(Excerpts from a dataset)

......

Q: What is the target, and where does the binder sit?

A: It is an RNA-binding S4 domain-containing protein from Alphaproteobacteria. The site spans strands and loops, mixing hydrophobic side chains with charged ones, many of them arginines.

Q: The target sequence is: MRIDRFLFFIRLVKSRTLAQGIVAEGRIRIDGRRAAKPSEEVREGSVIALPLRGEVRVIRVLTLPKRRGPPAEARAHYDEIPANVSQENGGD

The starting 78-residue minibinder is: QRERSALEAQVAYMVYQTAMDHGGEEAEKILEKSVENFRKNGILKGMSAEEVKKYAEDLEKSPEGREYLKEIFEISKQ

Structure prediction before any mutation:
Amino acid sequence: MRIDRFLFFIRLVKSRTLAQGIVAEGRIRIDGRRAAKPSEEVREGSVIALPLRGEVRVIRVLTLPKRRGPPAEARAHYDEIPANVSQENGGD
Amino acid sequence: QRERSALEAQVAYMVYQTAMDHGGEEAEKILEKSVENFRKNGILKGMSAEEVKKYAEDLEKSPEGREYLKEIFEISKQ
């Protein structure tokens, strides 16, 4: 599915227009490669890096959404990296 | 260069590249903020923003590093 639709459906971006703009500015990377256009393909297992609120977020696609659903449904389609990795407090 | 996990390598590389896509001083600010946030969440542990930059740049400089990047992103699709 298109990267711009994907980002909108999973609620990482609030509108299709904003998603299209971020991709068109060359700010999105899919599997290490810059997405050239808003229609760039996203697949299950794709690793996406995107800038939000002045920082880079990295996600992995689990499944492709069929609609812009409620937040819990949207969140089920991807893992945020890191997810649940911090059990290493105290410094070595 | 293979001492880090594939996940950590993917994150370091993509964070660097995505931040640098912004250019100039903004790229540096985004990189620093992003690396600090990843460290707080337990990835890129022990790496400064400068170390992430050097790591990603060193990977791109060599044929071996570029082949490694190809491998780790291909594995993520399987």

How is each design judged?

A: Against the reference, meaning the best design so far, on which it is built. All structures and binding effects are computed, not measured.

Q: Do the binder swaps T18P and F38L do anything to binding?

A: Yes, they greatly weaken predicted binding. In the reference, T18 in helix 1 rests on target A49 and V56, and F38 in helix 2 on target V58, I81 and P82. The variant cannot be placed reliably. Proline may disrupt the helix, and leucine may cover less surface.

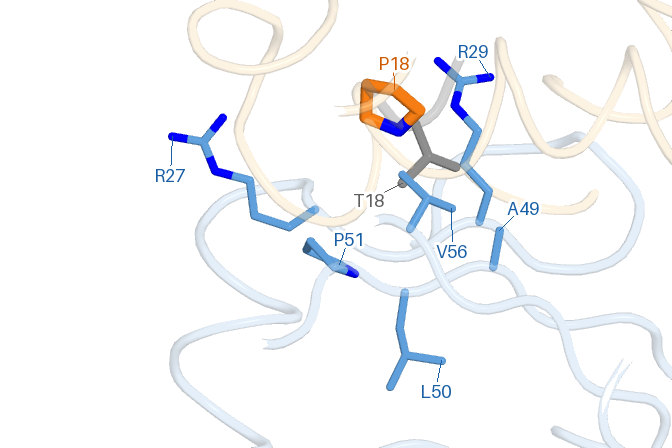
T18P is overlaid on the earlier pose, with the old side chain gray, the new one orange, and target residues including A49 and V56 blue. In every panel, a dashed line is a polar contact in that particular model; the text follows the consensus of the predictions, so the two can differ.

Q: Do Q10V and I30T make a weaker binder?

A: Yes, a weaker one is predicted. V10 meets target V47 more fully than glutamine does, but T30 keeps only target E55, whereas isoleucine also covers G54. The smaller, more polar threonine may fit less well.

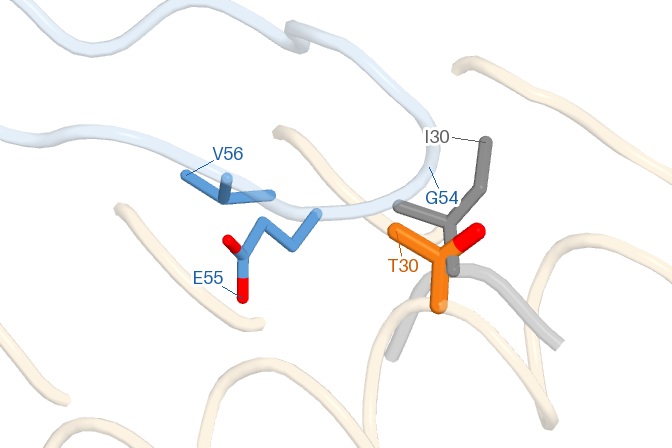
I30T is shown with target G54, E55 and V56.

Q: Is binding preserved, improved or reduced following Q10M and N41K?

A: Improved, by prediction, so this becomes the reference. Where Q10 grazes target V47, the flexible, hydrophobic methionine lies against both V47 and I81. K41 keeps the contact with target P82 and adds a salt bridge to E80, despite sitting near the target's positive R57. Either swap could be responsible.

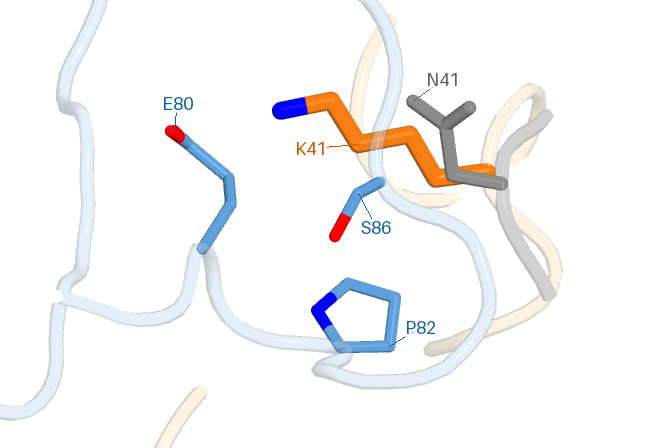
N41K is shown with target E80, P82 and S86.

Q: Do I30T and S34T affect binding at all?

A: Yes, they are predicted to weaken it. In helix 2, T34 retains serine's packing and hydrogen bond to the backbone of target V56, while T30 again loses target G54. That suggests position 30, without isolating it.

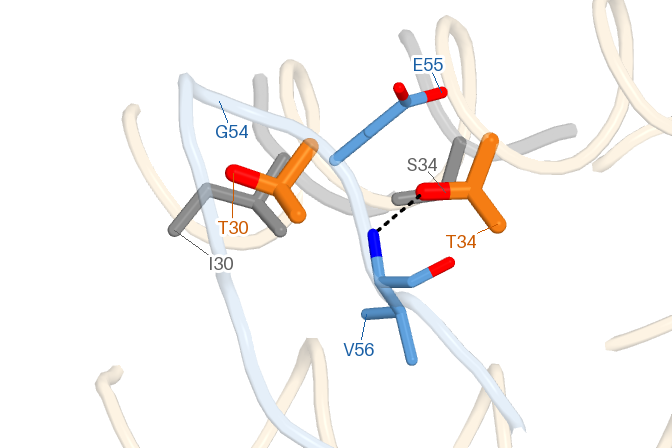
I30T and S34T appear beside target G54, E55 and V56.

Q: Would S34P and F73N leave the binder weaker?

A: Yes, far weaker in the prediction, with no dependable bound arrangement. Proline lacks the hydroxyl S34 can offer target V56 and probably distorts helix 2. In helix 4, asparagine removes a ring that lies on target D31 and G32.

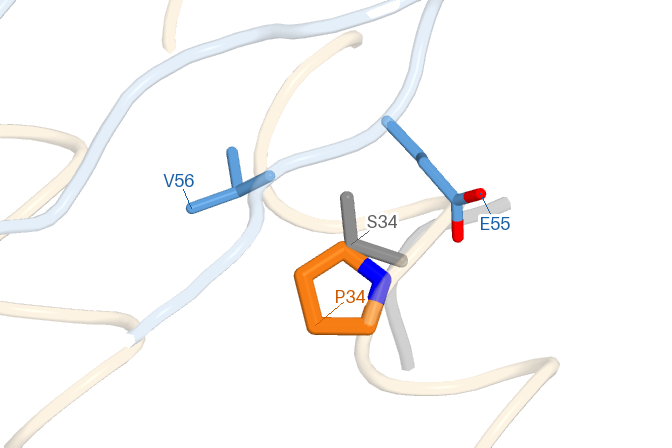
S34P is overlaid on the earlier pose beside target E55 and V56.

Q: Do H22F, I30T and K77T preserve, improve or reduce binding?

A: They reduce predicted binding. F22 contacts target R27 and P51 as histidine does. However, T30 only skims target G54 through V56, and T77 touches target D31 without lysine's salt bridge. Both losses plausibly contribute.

......

- _Work to be completed_
The entries are to be written out again exactly, without their pictures.

- _Task result_
Q: What is the target, and where does the binder sit?

A: It is an RNA-binding S4 domain-containing protein from Alphaproteobacteria. The site spans strands and loops, mixing hydrophobic side chains with charged ones, many of them arginines.

Q: The target sequence is: MRIDRFLFFIRLVKSRTLAQGIVAEGRIRIDGRRAAKPSEEVREGSVIALPLRGEVRVIRVLTLPKRRGPPAEARAHYDEIPANVSQENGGD

The starting 78-residue minibinder is: QRERSALEAQVAYMVYQTAMDHGGEEAEKILEKSVENFRKNGILKGMSAEEVKKYAEDLEKSPEGREYLKEIFEISKQ

Structure prediction before any mutation:
Amino acid sequence: MRIDRFLFFIRLVKSRTLAQGIVAEGRIRIDGRRAAKPSEEVREGSVIALPLRGEVRVIRVLTLPKRRGPPAEARAHYDEIPANVSQENGGD
Amino acid sequence: QRERSALEAQVAYMVYQTAMDHGGEEAEKILEKSVENFRKNGILKGMSAEEVKKYAEDLEKSPEGREYLKEIFEISKQ
């Protein structure tokens, strides 16, 4: 599915227009490669890096959404990296 | 260069590249903020923003590093 639709459906971006703009500015990377256009393909297992609120977020696609659903449904389609990795407090 | 996990390598590389896509001083600010946030969440542990930059740049400089990047992103699709 298109990267711009994907980002909108999973609620990482609030509108299709904003998603299209971020991709068109060359700010999105899919599997290490810059997405050239808003229609760039996203697949299950794709690793996406995107800038939000002045920082880079990295996600992995689990499944492709069929609609812009409620937040819990949207969140089920991807893992945020890191997810649940911090059990290493105290410094070595 | 293979001492880090594939996940950590993917994150370091993509964070660097995505931040640098912004250019100039903004790229540096985004990189620093992003690396600090990843460290707080337990990835890129022990790496400064400068170390992430050097790591990603060193990977791109060599044929071996570029082949490694190809491998780790291909594995993520399987």

How is each design judged?

A: Against the reference, meaning the best design so far, on which it is built. All structures and binding effects are computed, not measured.

Q: Do the binder swaps T18P and F38L do anything to binding?

A: Yes, they greatly weaken predicted binding. In the reference, T18 in helix 1 rests on target A49 and V56, and F38 in helix 2 on target V58, I81 and P82. The variant cannot be placed reliably. Proline may disrupt the helix, and leucine may cover less surface.

T18P is overlaid on the earlier pose, with the old side chain gray, the new one orange, and target residues including A49 and V56 blue. In every panel, a dashed line is a polar contact in that particular model; the text follows the consensus of the predictions, so the two can differ.

Q: Do Q10V and I30T make a weaker binder?

A: Yes, a weaker one is predicted. V10 meets target V47 more fully than glutamine does, but T30 keeps only target E55, whereas isoleucine also covers G54. The smaller, more polar threonine may fit less well.

I30T is shown with target G54, E55 and V56.

Q: Is binding preserved, improved or reduced following Q10M and N41K?

A: Improved, by prediction, so this becomes the reference. Where Q10 grazes target V47, the flexible, hydrophobic methionine lies against both V47 and I81. K41 keeps the contact with target P82 and adds a salt bridge to E80, despite sitting near the target's positive R57. Either swap could be responsible.

N41K is shown with target E80, P82 and S86.

Q: Do I30T and S34T affect binding at all?

A: Yes, they are predicted to weaken it. In helix 2, T34 retains serine's packing and hydrogen bond to the backbone of target V56, while T30 again loses target G54. That suggests position 30, without isolating it.

I30T and S34T appear beside target G54, E55 and V56.

Q: Would S34P and F73N leave the binder weaker?

A: Yes, far weaker in the prediction, with no dependable bound arrangement. Proline lacks the hydroxyl S34 can offer target V56 and probably distorts helix 2. In helix 4, asparagine removes a ring that lies on target D31 and G32.

S34P is overlaid on the earlier pose beside target E55 and V56.

Q: Do H22F, I30T and K77T preserve, improve or reduce binding?

A: They reduce predicted binding. F22 contacts target R27 and P51 as histidine does. However, T30 only skims target G54 through V56, and T77 touches target D31 without lysine's salt bridge. Both losses plausibly contribute.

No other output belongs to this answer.